Pilkades Berpotensi Konflik

Pilkades Berpotensi Konflik

  Senin, 15 Agustus 2016 09:17
UJANG SAID: Panen madu di Desa Ujang Said sekitar 2 tahun lalu. Salah satu desa di Kecamatan Jongkong tersebut pada tahun ini juga bakal menggelar pilkades. Muncul kekhawatiran akan konflik dalam perhelatan tersebut. KAPUASHULU.GO.ID

Berita Terkait

JONGKONG – Masalah peryaratan domisili dan SARA menjadi isu yang berpotensi menimbulkan konflik dalam pemilihan kepala desa (pilkades) secara serentak di Bumi Uncak Kapuas. Potensi itu bisa terjadi di Kecamatan Jongkong. Bahkan hal itu diakui betul kepala Kecamatan (Camat) Jongkong, Walidat.

 
Untuk mengantisipasi hal itu, Camat Jongkong telah berupaya sejak dini, melakukan langkah-langkah antisipasi dan pencegahan, sehingga kekhawatiran tersebut tak terjadi. Walidat menjelaskan, di kecamatan yang dipimpinnya tersebut, empat desa akan menggelar Pilkades serentak tahun 2016 ini.
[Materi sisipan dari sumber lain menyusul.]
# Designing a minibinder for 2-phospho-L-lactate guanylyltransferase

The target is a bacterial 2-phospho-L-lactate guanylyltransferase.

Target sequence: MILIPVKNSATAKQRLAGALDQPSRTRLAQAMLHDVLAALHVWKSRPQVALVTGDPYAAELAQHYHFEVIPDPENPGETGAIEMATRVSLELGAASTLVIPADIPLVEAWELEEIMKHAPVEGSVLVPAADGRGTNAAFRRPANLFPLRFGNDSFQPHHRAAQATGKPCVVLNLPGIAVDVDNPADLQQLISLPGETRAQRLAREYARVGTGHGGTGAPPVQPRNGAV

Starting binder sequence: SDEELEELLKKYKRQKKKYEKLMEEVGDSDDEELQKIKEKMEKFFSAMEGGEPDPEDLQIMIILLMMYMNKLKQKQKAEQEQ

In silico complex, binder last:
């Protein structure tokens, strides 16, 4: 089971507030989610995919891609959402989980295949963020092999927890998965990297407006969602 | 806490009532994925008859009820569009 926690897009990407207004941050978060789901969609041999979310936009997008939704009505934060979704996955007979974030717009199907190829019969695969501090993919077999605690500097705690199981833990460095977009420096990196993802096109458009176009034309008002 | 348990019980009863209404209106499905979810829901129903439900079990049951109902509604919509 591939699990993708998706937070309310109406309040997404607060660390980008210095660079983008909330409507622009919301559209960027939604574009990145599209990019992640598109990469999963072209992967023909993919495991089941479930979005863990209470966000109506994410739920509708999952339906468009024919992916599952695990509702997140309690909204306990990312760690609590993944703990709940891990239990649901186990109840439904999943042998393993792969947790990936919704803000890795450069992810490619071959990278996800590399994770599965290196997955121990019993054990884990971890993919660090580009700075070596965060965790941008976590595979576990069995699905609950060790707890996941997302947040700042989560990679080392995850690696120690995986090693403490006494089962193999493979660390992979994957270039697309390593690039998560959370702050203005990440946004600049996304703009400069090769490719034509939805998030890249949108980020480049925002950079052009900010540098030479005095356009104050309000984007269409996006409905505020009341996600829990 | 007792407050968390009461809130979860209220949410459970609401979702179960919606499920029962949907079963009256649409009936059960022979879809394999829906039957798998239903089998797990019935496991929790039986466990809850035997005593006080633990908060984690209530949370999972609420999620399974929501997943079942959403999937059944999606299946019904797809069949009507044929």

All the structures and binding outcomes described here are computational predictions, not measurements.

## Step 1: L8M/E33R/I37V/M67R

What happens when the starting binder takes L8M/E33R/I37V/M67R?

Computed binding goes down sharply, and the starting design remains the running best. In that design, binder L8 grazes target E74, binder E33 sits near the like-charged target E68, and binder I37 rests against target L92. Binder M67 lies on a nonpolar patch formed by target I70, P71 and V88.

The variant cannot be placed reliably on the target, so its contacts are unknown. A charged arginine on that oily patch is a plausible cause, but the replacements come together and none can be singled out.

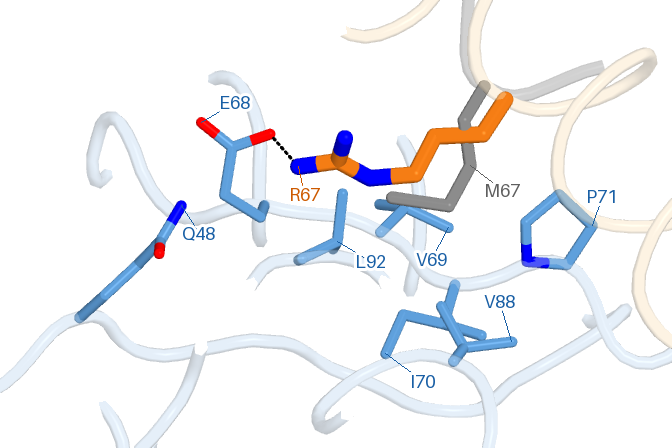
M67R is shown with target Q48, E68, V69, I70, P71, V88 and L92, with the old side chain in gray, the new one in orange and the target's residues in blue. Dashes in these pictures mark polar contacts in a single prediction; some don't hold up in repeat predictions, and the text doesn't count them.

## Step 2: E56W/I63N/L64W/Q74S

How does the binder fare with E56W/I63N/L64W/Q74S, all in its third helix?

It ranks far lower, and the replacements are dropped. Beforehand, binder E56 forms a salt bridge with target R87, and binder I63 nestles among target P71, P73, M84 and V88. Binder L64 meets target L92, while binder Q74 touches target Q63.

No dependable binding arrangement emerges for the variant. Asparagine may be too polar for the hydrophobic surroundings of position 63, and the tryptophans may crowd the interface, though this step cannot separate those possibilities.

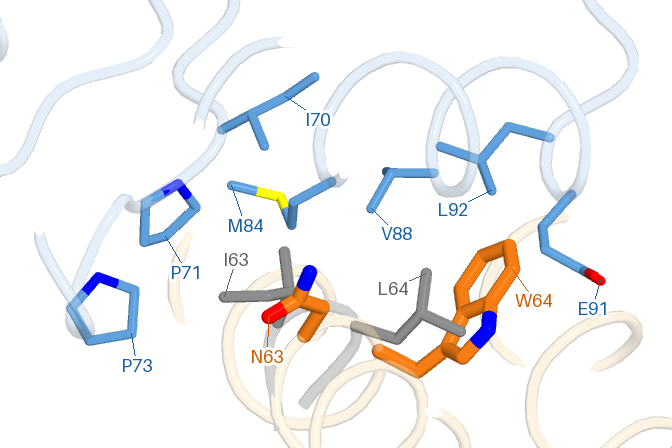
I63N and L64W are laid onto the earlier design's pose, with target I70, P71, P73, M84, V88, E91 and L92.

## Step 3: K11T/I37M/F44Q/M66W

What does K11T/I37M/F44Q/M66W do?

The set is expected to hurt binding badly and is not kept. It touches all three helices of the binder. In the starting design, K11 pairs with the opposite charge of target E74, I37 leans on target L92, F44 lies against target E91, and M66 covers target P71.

Keempat desa tersebut yakni Desa Jongkong Pasar (Jopa), Desa Jongkong Kiri (Joki) Hulu, Desa Ujung Said, dan Desa Nanga Temenang. "Desa yang rawan konflik pada Pilkades serentak 2016 ini, yakni Desa Jopa, Desa Nanga Temenang, dan Ujung Said," terangnya Sabtu (13/08).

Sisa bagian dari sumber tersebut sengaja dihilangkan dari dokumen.